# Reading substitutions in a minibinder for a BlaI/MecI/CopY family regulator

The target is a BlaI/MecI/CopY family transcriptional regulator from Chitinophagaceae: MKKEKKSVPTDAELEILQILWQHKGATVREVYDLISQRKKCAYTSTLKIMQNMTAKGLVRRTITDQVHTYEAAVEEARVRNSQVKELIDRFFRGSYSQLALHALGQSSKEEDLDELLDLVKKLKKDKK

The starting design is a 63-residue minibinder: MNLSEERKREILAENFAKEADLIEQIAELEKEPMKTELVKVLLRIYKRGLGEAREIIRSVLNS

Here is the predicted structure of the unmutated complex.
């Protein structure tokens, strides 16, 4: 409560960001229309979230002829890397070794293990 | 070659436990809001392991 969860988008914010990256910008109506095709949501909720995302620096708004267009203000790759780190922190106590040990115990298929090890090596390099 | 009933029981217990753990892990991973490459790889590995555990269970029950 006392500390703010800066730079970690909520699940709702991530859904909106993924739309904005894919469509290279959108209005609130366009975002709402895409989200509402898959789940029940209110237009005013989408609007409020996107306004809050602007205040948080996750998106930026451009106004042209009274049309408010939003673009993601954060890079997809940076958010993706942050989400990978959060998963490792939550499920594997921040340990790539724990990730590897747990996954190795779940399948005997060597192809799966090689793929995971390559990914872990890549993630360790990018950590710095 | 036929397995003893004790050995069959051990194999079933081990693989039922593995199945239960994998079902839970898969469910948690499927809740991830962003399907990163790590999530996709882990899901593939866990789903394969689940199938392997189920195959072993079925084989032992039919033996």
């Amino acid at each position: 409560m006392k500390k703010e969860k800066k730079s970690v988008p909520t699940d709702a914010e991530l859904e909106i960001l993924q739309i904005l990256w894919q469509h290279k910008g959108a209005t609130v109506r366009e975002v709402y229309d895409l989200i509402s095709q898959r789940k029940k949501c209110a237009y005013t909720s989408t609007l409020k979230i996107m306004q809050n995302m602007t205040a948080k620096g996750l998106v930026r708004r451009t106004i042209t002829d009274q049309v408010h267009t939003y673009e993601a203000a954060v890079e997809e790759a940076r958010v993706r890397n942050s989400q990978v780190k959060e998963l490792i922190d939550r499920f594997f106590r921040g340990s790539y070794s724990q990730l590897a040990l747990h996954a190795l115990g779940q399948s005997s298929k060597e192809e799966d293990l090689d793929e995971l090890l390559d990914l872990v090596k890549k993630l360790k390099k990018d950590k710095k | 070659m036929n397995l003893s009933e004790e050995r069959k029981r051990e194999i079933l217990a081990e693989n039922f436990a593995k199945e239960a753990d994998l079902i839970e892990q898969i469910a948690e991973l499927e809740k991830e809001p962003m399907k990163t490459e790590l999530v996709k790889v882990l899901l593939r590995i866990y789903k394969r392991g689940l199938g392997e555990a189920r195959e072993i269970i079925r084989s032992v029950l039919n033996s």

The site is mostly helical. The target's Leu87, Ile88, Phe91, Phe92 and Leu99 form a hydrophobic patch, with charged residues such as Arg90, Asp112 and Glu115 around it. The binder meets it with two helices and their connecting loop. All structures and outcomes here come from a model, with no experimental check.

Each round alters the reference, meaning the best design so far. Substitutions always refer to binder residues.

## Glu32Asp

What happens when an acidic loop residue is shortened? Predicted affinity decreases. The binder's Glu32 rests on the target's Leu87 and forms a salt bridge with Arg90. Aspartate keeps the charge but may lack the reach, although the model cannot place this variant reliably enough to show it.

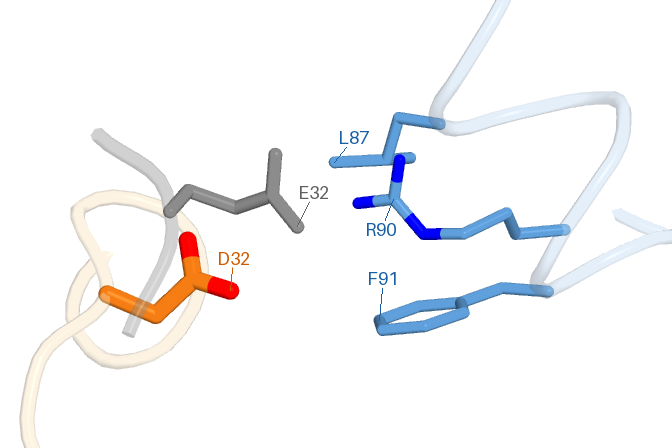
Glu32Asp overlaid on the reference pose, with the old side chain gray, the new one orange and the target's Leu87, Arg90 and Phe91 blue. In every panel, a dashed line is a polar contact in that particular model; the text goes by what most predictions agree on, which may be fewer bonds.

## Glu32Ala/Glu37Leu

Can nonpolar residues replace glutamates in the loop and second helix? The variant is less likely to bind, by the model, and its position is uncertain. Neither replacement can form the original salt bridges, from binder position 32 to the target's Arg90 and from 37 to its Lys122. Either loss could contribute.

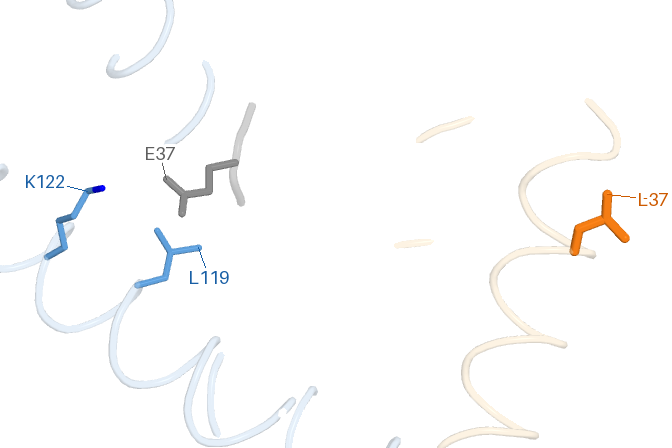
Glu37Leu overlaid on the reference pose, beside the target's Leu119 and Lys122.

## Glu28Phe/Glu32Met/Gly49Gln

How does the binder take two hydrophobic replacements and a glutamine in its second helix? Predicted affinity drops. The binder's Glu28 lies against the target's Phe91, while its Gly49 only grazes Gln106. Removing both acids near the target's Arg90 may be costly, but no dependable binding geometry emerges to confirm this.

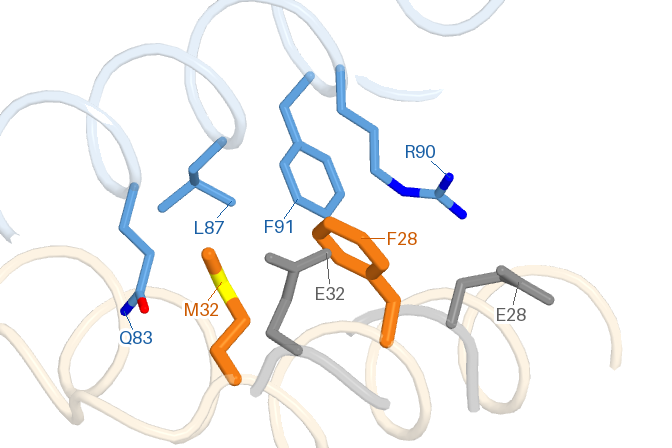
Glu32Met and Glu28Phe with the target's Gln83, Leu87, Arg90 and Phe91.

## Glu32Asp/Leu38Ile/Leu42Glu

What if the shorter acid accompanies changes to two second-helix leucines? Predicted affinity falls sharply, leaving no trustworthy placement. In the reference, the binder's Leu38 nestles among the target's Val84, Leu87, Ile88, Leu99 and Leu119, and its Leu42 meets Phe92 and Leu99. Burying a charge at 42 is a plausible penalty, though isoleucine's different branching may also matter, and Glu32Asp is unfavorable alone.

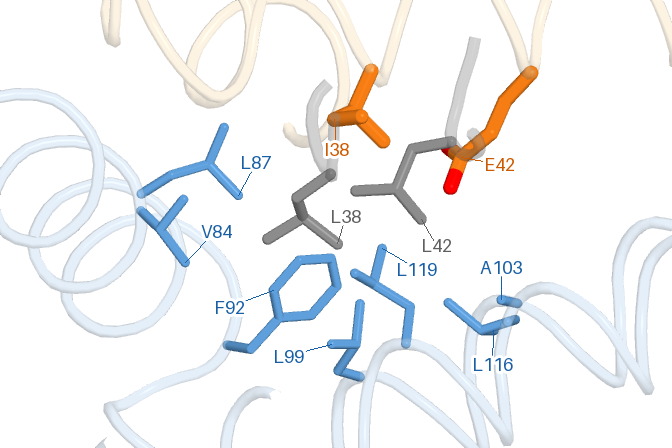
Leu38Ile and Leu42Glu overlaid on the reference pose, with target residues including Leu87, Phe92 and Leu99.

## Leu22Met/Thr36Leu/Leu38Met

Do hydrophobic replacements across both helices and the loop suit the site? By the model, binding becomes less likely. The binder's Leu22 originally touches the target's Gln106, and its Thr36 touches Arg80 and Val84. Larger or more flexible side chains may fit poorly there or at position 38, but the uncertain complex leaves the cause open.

• • • •

[What to produce] What should come back is an exact copy of the lines above from the line with "Glu32Met and Glu28Phe" to the line with "## Leu22Met/Thr36Leu/Leu38Met", both included, minus the pictures.

[Answer space]
Glu32Met and Glu28Phe with the target's Gln83, Leu87, Arg90 and Phe91.

## Glu32Asp/Leu38Ile/Leu42Glu

What if the shorter acid accompanies changes to two second-helix leucines? Predicted affinity falls sharply, leaving no trustworthy placement. In the reference, the binder's Leu38 nestles among the target's Val84, Leu87, Ile88, Leu99 and Leu119, and its Leu42 meets Phe92 and Leu99. Burying a charge at 42 is a plausible penalty, though isoleucine's different branching may also matter, and Glu32Asp is unfavorable alone.

Leu38Ile and Leu42Glu overlaid on the reference pose, with target residues including Leu87, Phe92 and Leu99.

## Leu22Met/Thr36Leu/Leu38Met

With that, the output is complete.